Exercise directions: Below are some entries. Copy each line in them that holds "Marinomonas".

Extracted records:
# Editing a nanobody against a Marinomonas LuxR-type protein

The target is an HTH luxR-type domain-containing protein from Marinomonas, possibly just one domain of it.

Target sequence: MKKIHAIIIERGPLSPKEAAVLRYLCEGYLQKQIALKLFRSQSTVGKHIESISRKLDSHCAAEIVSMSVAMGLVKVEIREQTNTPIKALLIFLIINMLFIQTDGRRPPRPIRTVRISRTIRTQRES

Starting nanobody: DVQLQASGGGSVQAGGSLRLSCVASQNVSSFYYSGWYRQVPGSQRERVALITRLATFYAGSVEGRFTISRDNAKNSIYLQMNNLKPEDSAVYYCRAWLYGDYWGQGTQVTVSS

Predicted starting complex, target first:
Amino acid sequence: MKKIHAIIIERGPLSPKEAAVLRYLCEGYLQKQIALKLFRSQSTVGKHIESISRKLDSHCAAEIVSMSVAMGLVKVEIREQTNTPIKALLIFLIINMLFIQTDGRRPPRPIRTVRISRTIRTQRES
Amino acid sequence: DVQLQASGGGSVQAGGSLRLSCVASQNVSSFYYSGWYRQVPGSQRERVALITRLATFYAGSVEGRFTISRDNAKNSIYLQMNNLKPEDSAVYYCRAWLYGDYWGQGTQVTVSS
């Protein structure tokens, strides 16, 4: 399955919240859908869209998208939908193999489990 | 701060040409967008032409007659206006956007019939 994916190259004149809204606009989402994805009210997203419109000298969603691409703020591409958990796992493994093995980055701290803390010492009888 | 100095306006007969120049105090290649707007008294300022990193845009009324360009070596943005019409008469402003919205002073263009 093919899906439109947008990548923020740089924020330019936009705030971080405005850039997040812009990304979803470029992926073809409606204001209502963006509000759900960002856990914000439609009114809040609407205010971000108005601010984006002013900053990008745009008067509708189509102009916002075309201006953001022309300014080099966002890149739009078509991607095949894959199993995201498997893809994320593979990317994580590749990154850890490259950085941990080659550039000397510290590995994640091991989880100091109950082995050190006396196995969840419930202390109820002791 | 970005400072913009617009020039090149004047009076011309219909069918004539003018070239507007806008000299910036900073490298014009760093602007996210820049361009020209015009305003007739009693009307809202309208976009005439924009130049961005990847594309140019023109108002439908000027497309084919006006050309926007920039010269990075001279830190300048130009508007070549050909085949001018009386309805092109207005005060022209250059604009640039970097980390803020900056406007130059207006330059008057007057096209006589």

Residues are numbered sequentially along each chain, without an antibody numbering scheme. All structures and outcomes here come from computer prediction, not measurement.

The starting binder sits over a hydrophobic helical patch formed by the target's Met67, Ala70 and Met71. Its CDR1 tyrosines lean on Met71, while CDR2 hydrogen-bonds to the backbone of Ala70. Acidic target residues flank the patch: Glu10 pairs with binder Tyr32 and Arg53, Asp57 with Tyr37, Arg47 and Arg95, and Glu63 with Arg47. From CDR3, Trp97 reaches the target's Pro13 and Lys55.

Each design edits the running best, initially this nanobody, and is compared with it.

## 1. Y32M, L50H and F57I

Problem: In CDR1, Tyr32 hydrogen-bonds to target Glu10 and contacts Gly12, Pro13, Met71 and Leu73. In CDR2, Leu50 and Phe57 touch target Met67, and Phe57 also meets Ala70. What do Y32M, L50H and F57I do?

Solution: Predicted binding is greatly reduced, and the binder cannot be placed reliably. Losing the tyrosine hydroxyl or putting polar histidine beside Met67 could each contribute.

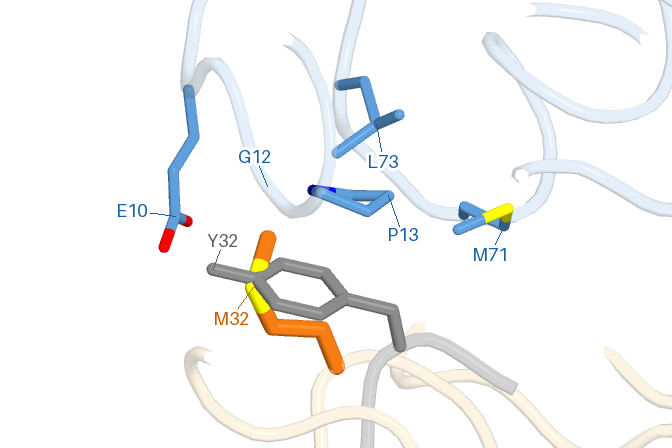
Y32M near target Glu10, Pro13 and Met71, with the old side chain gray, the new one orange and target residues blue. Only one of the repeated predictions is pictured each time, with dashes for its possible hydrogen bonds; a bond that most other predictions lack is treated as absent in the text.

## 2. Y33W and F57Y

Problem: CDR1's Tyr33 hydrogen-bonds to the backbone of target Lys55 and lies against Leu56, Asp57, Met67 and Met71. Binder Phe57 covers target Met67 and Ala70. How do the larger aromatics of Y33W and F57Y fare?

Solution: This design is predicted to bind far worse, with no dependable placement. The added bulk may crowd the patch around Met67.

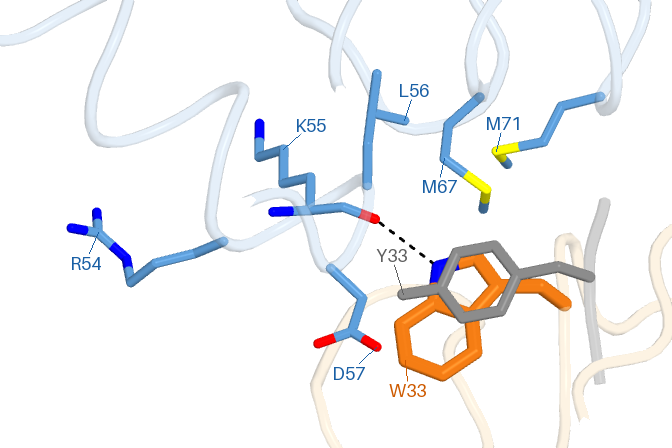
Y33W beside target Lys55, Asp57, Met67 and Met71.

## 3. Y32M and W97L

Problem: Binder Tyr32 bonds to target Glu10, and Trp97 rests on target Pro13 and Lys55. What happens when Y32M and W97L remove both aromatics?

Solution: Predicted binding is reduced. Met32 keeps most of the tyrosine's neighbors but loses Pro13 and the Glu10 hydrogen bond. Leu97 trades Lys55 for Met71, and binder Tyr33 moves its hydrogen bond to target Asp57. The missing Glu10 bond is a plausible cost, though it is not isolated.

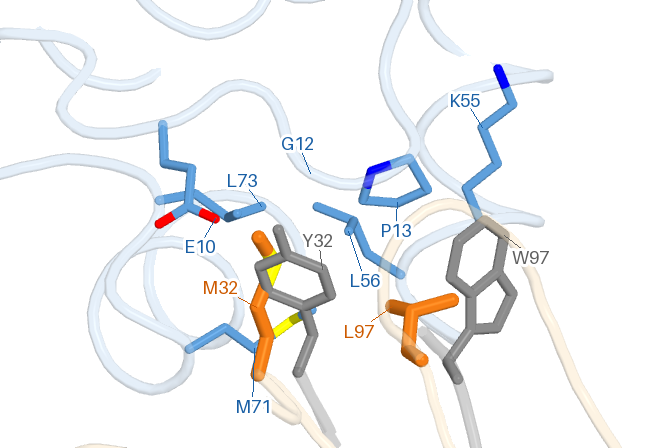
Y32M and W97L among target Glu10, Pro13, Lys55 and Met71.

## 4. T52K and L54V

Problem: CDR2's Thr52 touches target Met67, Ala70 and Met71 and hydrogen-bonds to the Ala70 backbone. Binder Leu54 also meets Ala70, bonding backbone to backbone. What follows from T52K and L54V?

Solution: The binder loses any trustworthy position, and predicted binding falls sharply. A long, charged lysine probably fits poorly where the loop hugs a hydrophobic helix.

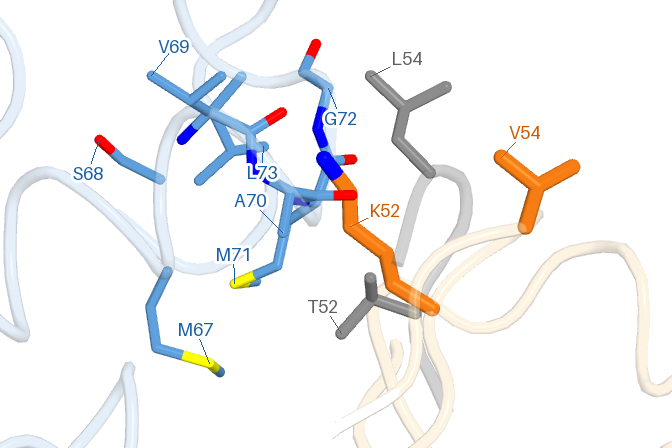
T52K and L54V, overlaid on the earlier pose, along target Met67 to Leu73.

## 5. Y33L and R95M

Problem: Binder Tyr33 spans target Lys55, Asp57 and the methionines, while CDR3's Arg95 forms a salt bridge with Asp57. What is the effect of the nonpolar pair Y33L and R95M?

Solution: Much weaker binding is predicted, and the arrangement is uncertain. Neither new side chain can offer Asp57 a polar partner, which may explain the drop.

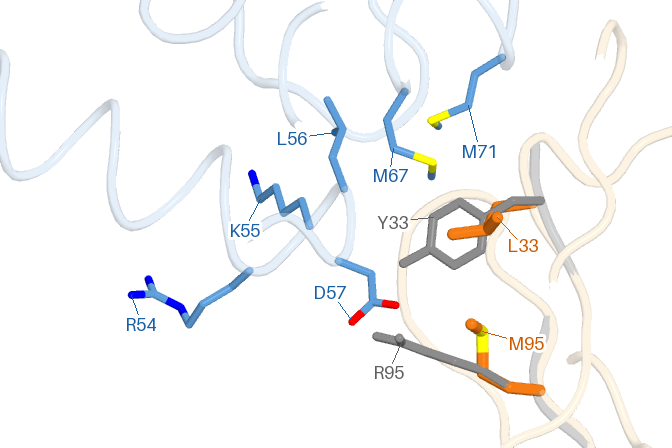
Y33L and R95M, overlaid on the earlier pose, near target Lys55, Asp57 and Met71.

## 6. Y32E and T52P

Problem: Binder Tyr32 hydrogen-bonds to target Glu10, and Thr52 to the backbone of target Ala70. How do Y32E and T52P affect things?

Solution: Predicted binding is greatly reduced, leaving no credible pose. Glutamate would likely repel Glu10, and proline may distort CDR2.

Solved exercise:
# Editing a nanobody against a Marinomonas LuxR-type protein
The target is an HTH luxR-type domain-containing protein from Marinomonas, possibly just one domain of it.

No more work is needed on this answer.